Religious fanaticism appeared particularly odious to the Greeks and Romans. Their interests proscribed searching for it in Palestine. Did not Deuteronomy (17:12) enjoin that “he who gives in to pride and does not want to obey the authority of the priest who serves YHWH your God, nor the sentence of the judge, will die and thus you will extirpate the evil from Israel”?
Therefore, what did Justin ask of the Emperor? The help of the State against those contemptuous of the Holy Spirit – by which one meant the partisans of Simon of Samaria and all those who could be identified with them. Ammianus Marcellinus would have been able to write in the Second Century what he had established in the Fourth: “The wildest animals are to be feared less by men than the Christians.”
Intolerance: such was still the reproach that Celsus, in his True Discourse (178-180), addressed to the people he found indistinguishable (Jews and Christians), to the sectarians of the crucified Serpent, the God with the head of a donkey (Seth) and a magician named Jesus.
The laurels of the martyr with which Justin found himself encumbered were as necessary to his fanaticism as was the taste for death celebrated by Tertullian and the Christians of the New Prophecy. There was a bad quarrel between Justin and the cynical philosopher Crescents, who challenged the former to take his scorn for existence to its logical end. The conflict became inflamed; a trial ensued. Crescens found an ally in the prefect Junius Rusticus, a Stoic philosopher who had initiated Marcus Aurelius into the doctrine of Epictetus.
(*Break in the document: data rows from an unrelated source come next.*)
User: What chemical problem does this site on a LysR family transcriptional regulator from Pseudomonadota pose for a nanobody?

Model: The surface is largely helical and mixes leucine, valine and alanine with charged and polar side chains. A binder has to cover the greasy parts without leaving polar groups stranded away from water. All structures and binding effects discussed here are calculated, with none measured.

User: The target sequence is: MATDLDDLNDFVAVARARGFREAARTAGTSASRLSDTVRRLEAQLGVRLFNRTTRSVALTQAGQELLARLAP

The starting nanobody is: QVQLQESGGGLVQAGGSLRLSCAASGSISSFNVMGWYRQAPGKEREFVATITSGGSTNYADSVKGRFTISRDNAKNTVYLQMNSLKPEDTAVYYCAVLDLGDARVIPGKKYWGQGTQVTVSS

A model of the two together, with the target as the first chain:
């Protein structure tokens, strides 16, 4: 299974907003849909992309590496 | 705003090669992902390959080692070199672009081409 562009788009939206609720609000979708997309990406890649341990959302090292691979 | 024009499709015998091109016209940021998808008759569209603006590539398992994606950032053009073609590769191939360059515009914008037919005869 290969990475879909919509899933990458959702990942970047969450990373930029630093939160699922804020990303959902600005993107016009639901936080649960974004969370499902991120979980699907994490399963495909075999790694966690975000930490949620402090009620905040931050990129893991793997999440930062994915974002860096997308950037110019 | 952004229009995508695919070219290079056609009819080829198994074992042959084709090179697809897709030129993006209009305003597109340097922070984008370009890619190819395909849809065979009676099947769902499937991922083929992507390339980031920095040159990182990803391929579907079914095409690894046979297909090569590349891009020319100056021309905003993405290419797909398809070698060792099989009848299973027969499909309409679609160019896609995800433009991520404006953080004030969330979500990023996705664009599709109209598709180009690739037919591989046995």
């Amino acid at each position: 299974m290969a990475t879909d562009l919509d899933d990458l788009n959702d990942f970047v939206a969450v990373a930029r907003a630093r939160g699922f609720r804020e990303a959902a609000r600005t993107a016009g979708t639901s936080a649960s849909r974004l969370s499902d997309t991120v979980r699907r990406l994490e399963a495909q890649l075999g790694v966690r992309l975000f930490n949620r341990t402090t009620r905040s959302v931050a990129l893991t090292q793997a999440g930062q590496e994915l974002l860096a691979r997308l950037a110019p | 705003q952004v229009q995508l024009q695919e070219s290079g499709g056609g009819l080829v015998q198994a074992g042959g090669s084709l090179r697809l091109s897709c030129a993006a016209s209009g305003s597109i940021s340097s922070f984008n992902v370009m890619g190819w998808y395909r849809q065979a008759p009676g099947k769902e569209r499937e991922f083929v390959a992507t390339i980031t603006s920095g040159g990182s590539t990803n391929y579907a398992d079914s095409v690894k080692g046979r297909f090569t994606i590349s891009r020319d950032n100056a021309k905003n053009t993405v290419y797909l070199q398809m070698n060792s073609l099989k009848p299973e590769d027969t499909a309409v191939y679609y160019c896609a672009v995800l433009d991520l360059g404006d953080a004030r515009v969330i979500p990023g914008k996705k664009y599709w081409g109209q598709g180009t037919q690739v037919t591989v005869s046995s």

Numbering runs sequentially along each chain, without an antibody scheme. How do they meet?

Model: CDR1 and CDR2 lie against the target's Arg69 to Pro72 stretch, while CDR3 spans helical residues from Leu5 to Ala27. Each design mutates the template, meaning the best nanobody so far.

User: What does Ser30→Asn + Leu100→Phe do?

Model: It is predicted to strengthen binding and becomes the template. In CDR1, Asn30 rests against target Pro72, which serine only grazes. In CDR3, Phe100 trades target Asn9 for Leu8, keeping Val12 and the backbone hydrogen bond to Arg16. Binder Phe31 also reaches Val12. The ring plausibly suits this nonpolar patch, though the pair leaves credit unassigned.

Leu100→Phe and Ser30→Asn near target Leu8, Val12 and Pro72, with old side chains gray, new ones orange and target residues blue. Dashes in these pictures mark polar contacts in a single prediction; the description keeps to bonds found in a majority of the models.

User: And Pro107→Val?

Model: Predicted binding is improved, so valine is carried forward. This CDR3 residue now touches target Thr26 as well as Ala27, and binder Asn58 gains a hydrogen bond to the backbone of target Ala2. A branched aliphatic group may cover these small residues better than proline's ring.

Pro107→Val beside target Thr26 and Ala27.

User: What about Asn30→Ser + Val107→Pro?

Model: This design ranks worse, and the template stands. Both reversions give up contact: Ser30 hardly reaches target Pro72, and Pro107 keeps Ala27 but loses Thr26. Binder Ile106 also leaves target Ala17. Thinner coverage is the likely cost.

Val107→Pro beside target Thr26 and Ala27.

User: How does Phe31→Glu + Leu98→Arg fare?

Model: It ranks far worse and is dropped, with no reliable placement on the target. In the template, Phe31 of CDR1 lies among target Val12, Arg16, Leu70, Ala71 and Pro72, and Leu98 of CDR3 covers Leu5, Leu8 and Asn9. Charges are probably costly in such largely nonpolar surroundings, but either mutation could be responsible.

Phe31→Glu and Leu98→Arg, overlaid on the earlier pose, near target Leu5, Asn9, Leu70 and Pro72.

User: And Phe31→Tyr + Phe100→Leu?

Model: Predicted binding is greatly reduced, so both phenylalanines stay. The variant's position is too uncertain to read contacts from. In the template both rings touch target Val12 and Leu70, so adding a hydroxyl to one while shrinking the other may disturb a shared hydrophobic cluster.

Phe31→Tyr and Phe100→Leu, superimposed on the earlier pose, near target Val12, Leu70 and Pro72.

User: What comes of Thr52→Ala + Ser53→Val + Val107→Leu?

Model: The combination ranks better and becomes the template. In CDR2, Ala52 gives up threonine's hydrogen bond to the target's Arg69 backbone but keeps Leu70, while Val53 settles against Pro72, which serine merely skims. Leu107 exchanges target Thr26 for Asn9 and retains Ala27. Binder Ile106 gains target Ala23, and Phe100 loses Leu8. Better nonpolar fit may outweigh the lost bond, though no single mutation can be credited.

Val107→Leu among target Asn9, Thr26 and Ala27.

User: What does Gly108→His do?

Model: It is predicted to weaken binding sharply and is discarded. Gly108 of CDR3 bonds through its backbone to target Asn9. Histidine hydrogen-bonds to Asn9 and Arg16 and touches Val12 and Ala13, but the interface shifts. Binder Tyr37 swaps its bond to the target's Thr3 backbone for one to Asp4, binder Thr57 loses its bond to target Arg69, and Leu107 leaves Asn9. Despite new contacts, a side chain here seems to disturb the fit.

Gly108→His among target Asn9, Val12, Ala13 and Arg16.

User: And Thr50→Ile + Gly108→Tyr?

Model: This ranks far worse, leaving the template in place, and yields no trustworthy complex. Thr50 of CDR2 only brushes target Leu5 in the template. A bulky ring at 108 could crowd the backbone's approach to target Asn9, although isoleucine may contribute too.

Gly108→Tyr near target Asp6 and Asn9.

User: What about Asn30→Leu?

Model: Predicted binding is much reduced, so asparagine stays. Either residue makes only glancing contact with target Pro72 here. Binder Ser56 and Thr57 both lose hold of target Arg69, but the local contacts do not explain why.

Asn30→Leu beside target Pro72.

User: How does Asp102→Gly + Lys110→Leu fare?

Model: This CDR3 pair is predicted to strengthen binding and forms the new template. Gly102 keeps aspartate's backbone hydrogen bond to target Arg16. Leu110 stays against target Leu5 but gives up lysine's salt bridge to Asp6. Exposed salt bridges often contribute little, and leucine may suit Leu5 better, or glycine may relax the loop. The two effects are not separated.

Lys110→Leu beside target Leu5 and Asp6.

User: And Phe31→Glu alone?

The polemic ended dramatically with the decapitation of Justin in 165.
A dialogue, which has been preserved, played on the meanings of “gnosis” – science, learning and knowledge.
Rusticus: “You who know (you who have knowledge, learning), how can you imagine that, if I have you decapitated, you will be resurrected and rise to the heavens?”
Justin: “I do not imagine it, but I know it from certain science.”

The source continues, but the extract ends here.